Assignment
One range is to be output from the listing below, exactly as written: the line with "Problem: The starting" to the line with "Solution: True, it", both kept.

Extracted records

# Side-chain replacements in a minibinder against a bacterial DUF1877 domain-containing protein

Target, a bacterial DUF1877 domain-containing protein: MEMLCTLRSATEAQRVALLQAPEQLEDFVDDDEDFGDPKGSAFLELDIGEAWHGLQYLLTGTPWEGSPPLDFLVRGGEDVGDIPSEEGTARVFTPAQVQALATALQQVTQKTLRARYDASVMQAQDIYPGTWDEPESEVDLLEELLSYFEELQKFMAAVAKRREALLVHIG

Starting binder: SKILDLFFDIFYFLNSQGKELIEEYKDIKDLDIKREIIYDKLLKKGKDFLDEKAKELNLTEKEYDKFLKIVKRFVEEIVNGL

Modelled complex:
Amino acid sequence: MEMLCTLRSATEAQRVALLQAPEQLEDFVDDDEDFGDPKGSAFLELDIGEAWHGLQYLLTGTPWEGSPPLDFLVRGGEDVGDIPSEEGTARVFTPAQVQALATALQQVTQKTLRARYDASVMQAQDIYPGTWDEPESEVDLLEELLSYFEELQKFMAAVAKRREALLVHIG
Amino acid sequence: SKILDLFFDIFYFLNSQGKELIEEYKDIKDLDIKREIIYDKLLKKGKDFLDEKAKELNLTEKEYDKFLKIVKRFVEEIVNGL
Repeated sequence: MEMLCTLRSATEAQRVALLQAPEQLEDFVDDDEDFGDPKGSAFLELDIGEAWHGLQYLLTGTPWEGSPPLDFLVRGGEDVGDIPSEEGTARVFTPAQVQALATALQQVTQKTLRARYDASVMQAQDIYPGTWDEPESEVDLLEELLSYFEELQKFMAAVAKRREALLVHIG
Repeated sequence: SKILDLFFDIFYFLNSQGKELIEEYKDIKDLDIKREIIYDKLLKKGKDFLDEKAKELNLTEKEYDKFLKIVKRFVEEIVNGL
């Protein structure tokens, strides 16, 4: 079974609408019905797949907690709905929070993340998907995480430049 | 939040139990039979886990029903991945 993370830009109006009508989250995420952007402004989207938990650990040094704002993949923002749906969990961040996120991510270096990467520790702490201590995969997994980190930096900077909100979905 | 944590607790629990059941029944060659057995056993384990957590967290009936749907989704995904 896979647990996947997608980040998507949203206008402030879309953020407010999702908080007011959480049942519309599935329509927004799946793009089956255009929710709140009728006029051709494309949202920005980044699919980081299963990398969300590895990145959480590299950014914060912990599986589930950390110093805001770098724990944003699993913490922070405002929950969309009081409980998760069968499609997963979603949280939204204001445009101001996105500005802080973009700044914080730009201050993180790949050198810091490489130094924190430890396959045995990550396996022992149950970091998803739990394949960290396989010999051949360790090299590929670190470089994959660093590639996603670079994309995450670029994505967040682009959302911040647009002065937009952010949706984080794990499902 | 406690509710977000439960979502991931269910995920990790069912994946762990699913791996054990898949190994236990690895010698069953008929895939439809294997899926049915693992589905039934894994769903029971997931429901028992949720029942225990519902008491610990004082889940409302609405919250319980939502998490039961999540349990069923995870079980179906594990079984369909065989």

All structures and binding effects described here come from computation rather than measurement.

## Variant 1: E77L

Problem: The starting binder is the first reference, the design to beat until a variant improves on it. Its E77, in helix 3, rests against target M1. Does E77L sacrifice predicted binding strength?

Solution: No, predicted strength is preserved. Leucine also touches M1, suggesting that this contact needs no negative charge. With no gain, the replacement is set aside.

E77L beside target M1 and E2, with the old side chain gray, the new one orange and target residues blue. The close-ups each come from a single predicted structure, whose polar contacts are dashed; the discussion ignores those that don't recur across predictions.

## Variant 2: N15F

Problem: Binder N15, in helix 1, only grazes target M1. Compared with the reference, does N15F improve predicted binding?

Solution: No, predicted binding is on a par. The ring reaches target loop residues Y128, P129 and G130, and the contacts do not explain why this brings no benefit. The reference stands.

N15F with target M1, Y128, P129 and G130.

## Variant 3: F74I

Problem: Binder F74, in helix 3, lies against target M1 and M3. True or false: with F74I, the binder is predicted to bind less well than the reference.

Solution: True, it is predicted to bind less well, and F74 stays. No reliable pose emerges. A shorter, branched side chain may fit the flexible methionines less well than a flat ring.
---
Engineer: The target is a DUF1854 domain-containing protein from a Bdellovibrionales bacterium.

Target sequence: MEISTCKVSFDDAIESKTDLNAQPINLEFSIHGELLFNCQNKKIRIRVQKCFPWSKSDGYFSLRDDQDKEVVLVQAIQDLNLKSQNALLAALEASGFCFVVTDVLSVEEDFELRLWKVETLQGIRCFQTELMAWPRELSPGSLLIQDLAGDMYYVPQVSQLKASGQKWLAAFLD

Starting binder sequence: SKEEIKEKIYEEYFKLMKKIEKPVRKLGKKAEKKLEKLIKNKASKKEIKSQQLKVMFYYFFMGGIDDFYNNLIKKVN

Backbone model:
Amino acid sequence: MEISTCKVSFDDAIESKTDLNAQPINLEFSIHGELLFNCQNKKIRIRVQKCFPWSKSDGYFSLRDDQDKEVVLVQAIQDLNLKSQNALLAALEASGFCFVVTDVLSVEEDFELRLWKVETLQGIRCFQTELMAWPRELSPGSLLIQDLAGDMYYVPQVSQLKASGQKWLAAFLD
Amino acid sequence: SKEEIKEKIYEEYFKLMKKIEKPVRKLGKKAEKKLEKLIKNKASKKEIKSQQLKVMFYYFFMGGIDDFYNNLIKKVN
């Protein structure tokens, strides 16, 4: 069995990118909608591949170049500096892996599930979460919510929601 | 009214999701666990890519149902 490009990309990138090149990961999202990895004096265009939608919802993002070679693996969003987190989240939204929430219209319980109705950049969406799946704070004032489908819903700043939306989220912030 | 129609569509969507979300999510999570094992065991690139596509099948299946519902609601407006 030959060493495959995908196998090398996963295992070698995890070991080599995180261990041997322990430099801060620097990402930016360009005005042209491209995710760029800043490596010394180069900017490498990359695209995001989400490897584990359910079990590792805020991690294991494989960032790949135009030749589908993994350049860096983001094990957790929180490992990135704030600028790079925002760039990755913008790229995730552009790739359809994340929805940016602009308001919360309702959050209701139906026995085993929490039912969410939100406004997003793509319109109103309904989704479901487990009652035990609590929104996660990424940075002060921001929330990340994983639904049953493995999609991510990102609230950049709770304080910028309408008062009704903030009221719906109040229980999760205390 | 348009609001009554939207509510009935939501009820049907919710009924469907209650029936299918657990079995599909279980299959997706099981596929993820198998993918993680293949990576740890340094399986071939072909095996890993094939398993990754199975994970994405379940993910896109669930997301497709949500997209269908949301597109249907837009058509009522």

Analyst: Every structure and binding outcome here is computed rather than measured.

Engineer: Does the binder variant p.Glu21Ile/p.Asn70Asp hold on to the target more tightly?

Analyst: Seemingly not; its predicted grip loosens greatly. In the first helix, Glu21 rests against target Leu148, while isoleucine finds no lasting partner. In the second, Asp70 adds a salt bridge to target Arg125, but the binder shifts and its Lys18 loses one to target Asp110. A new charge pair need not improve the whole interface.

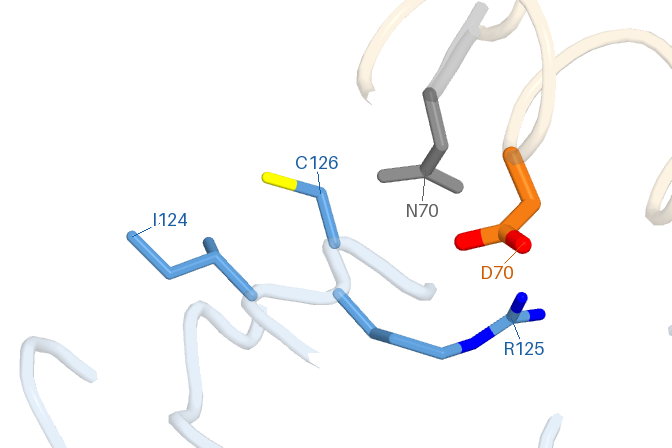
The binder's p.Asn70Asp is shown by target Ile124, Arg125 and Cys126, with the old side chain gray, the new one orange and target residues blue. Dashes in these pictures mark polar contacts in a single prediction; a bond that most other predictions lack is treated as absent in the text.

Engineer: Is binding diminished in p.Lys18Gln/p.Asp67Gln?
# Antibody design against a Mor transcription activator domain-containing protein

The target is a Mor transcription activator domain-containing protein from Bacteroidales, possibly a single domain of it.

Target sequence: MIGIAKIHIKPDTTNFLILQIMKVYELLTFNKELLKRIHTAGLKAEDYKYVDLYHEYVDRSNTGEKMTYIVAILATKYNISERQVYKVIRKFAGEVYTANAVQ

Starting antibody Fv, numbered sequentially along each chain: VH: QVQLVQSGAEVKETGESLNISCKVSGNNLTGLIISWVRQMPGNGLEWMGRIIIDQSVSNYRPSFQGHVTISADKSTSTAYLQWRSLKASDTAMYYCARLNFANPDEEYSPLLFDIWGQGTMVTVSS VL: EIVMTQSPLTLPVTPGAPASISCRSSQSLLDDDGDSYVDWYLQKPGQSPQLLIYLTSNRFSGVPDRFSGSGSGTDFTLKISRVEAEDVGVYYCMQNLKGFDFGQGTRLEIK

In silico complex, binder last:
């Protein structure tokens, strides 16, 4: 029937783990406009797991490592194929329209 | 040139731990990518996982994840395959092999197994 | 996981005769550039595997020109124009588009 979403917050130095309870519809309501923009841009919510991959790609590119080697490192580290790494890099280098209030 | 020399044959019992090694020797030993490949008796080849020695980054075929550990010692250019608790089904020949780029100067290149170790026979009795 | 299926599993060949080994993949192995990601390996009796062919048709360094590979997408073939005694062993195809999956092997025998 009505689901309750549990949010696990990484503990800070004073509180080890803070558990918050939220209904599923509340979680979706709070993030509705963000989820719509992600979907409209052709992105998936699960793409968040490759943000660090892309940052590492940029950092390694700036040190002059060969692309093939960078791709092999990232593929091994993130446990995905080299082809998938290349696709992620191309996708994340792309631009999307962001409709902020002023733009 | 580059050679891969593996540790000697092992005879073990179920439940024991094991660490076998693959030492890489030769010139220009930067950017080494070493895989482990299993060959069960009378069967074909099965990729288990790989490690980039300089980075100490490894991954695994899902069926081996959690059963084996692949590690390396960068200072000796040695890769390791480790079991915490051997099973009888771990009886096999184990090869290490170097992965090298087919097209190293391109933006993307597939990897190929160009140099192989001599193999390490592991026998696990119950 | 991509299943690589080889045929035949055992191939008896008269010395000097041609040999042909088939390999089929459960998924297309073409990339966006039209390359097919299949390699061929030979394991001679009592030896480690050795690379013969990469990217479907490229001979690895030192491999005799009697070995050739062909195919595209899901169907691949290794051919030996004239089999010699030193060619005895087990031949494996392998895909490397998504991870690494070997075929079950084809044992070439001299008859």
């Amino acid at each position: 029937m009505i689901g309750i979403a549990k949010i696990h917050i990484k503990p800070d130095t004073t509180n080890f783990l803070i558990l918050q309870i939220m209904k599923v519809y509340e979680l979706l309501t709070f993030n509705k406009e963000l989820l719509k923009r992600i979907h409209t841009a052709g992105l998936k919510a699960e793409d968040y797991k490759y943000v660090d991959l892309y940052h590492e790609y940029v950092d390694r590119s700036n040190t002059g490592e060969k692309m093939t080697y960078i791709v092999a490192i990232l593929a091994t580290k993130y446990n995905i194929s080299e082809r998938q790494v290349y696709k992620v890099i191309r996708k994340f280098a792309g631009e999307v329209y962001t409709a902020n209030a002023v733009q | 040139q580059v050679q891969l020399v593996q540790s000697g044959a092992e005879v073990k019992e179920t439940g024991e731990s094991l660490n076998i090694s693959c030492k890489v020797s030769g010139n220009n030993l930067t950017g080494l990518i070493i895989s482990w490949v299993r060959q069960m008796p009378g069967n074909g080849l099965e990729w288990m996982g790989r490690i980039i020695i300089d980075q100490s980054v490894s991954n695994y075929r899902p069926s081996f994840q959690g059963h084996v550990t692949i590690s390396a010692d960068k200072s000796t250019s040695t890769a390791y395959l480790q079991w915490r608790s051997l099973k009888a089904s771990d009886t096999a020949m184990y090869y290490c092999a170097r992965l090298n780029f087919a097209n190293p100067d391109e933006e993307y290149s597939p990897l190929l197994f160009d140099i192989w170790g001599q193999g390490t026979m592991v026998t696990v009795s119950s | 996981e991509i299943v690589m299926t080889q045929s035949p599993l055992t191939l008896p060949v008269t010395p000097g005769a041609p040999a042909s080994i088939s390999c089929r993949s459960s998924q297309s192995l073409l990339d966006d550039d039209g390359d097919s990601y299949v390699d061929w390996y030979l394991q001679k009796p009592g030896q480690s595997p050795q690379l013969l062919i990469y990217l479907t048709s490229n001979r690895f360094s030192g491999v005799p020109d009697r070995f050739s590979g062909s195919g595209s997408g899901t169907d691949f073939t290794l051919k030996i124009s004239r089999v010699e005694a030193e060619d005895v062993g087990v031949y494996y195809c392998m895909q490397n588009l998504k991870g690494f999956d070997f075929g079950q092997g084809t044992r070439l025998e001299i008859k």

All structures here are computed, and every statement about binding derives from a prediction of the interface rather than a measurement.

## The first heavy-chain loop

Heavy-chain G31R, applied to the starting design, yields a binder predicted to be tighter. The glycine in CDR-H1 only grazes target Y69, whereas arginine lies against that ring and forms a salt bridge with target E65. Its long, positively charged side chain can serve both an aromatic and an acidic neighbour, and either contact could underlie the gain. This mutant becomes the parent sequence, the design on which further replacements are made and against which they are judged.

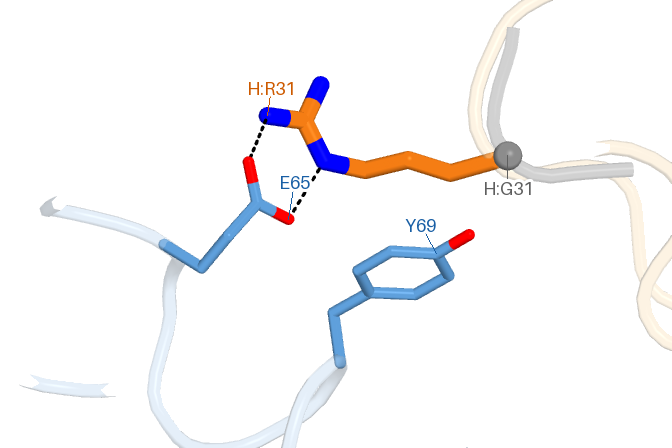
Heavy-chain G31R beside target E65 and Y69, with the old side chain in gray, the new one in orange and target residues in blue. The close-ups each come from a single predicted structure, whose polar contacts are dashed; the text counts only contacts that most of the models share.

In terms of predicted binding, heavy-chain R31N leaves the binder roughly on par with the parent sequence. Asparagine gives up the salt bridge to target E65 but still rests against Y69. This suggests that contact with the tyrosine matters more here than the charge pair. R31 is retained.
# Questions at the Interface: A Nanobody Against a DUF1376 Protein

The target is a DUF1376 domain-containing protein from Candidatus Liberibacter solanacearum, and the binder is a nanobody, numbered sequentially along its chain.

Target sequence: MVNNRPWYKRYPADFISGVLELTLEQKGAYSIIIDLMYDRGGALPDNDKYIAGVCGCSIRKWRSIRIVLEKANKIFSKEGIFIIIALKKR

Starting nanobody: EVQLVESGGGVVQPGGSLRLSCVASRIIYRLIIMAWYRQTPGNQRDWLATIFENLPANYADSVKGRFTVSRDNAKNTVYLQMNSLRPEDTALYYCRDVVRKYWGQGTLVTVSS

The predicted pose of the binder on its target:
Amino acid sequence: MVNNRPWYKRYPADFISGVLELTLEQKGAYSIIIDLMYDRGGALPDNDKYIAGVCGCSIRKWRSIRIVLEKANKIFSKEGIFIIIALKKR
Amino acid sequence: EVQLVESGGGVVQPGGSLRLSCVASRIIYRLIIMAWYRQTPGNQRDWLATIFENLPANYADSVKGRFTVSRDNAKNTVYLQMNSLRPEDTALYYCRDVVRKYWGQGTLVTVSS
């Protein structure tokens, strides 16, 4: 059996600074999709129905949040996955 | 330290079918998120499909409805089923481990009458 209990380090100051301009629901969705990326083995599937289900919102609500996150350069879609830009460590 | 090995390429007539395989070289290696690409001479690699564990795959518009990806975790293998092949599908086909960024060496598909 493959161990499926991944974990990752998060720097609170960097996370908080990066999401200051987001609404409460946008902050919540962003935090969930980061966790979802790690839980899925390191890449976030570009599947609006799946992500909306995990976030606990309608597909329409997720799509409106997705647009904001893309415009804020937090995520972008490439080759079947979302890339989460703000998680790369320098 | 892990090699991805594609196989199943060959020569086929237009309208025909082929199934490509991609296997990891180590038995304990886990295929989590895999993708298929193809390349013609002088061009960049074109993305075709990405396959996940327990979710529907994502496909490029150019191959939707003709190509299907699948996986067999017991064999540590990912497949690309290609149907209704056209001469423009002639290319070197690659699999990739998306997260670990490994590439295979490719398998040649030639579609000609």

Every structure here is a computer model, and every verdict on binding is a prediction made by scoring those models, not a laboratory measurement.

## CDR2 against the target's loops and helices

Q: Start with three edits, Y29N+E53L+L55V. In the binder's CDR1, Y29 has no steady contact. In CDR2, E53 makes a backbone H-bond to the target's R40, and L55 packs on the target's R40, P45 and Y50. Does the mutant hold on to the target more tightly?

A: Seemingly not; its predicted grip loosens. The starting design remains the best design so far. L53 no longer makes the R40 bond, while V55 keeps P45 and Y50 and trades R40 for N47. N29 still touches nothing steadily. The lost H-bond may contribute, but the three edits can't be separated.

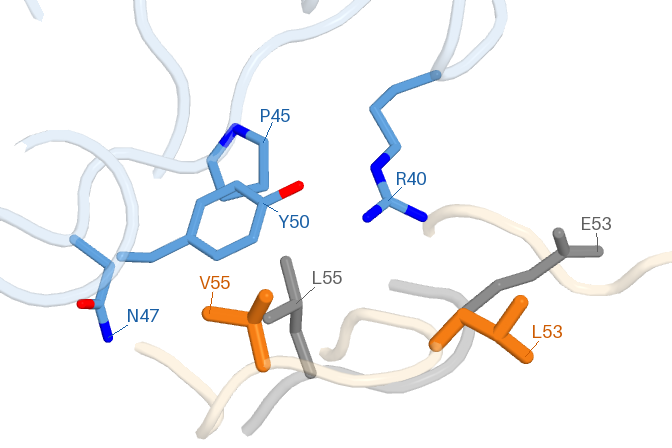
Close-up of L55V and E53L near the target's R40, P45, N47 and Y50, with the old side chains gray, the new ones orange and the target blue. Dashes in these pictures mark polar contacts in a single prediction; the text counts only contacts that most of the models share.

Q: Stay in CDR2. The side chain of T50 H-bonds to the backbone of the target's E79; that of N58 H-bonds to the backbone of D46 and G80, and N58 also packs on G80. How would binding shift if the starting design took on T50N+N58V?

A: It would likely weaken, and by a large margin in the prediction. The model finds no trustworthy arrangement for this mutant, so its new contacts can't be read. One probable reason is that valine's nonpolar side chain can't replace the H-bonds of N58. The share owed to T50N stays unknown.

Solution
Problem: The starting binder is the first reference, the design to beat until a variant improves on it. Its E77, in helix 3, rests against target M1. Does E77L sacrifice predicted binding strength?

Solution: No, predicted strength is preserved. Leucine also touches M1, suggesting that this contact needs no negative charge. With no gain, the replacement is set aside.

E77L beside target M1 and E2, with the old side chain gray, the new one orange and target residues blue. The close-ups each come from a single predicted structure, whose polar contacts are dashed; the discussion ignores those that don't recur across predictions.

## Variant 2: N15F

Problem: Binder N15, in helix 1, only grazes target M1. Compared with the reference, does N15F improve predicted binding?

Solution: No, predicted binding is on a par. The ring reaches target loop residues Y128, P129 and G130, and the contacts do not explain why this brings no benefit. The reference stands.

N15F with target M1, Y128, P129 and G130.

## Variant 3: F74I

Problem: Binder F74, in helix 3, lies against target M1 and M3. True or false: with F74I, the binder is predicted to bind less well than the reference.

Solution: True, it is predicted to bind less well, and F74 stays. No reliable pose emerges. A shorter, branched side chain may fit the flexible methionines less well than a flat ring.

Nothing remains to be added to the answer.